Just as Hormone Replacement Therapy (HRT) combines multiple hormones to create a balanced treatment for your body’s optimal health, combining it with regular exercise will not only enhance the benefits of HRT, but also your overall health and quality of life.
According to the Mayo Clinic, there are four specific types of exercises that will not only keep you moving, but also help you maintain bone mass and strength and maintain a healthy weight, two factors that are so important after menopause.
Endurance exercise promotes heart and lung health, and it’s one of the surest ways to control weight gain. Light to moderate intensity aerobic exercise for a prolonged duration increases your capacity to use oxygen, which improves cardiovascular fitness. Regular aerobic activity has been linked to many health benefits, including lower blood pressure and improved cholesterol, as well as a reduced risk of heart disease, type 2 diabetes, and certain types of cancer.

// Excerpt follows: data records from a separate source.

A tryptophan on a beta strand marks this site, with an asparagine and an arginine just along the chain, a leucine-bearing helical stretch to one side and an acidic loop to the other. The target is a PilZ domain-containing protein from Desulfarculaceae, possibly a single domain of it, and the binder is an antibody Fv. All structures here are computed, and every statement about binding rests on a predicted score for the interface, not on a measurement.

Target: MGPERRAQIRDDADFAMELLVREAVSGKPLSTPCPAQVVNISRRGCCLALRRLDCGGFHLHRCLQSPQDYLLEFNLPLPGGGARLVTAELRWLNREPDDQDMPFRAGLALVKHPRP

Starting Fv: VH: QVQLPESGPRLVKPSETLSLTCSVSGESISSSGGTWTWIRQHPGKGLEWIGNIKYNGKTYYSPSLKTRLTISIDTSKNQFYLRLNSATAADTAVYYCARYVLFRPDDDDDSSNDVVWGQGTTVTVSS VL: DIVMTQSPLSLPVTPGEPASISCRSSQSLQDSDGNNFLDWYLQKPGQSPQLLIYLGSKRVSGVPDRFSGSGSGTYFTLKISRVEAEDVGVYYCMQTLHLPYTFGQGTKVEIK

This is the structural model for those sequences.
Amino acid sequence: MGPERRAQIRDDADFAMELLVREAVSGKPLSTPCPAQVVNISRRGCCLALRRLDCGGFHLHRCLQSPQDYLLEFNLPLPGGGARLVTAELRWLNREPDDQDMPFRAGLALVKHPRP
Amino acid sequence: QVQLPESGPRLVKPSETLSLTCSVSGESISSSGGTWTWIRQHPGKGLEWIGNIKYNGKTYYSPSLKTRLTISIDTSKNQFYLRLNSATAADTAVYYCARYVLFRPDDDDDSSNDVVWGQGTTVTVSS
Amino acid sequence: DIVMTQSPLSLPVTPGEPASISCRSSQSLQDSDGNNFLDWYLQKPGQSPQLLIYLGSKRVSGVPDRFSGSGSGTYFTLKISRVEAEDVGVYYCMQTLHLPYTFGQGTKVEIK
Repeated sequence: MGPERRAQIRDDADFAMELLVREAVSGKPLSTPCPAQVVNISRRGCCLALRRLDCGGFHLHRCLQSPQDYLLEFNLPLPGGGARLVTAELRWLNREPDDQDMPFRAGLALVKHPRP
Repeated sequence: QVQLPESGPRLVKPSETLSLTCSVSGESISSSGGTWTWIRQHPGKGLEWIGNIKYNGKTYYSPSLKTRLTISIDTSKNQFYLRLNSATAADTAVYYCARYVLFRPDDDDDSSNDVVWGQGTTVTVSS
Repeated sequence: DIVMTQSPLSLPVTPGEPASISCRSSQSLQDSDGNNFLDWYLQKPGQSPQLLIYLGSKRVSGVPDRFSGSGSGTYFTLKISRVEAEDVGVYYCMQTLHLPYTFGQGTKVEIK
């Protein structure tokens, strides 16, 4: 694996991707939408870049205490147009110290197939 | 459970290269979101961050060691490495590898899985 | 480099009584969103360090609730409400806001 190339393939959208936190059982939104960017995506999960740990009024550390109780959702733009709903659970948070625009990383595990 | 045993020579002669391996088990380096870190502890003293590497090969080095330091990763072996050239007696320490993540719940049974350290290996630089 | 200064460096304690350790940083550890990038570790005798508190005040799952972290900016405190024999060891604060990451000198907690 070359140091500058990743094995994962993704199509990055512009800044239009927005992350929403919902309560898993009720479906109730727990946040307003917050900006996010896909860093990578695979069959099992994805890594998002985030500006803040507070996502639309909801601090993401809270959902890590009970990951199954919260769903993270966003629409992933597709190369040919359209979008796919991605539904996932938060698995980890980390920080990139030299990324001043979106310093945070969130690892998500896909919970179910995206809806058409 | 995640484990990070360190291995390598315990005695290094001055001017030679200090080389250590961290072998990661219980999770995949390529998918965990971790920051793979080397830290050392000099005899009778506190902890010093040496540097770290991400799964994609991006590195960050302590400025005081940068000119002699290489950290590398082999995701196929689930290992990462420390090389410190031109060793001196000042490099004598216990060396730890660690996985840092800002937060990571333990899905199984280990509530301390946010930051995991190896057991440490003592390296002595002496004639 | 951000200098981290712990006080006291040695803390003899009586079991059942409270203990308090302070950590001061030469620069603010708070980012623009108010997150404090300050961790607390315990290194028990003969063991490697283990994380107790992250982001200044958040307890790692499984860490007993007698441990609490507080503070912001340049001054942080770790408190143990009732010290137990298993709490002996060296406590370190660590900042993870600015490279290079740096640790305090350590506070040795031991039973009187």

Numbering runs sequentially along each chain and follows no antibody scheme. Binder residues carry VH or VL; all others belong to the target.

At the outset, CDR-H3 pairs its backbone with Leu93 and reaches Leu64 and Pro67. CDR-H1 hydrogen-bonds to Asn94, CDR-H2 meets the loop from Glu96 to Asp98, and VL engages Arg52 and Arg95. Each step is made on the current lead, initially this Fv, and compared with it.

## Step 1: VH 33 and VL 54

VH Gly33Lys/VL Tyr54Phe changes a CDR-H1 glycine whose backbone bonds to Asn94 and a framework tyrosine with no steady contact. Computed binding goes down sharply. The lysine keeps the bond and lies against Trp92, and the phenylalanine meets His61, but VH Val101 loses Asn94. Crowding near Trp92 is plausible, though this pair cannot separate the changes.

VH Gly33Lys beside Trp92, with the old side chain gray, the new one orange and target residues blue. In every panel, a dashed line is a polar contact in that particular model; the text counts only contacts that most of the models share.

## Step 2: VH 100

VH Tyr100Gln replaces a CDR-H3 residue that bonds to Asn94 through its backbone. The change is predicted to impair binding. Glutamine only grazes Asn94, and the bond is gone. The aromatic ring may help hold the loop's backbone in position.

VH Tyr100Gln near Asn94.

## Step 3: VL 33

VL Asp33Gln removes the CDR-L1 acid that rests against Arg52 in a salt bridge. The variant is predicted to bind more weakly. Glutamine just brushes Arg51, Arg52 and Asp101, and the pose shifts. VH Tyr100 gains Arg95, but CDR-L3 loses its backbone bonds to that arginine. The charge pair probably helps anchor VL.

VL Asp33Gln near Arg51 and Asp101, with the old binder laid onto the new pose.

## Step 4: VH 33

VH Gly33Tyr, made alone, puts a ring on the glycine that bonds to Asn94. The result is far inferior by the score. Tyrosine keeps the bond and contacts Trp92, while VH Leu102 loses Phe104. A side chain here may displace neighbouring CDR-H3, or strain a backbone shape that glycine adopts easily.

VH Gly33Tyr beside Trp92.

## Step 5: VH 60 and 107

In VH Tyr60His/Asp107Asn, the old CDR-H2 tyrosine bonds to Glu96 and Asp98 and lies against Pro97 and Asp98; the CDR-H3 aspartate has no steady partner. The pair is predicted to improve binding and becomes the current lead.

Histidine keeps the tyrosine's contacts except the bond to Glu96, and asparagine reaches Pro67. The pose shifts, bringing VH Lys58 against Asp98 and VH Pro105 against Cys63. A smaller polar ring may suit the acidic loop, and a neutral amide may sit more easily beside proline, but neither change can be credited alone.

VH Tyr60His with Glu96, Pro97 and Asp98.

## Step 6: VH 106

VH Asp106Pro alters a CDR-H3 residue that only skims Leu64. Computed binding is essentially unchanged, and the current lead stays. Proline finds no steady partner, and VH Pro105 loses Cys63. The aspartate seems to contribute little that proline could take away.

Examples of aerobic exercise include:
- brisk walking
As we grow older, and oftentimes more sedentary, we begin to lose muscle mass and muscle strength at an alarming rate. Strength training after the age of 50 is more important than ever to combat muscle loss and maintain a strong and healthy body that is less prone to injury and illness. Incorporating strength exercises into your routine will help build and maintain muscle mass, improve bone density, and reduce weight.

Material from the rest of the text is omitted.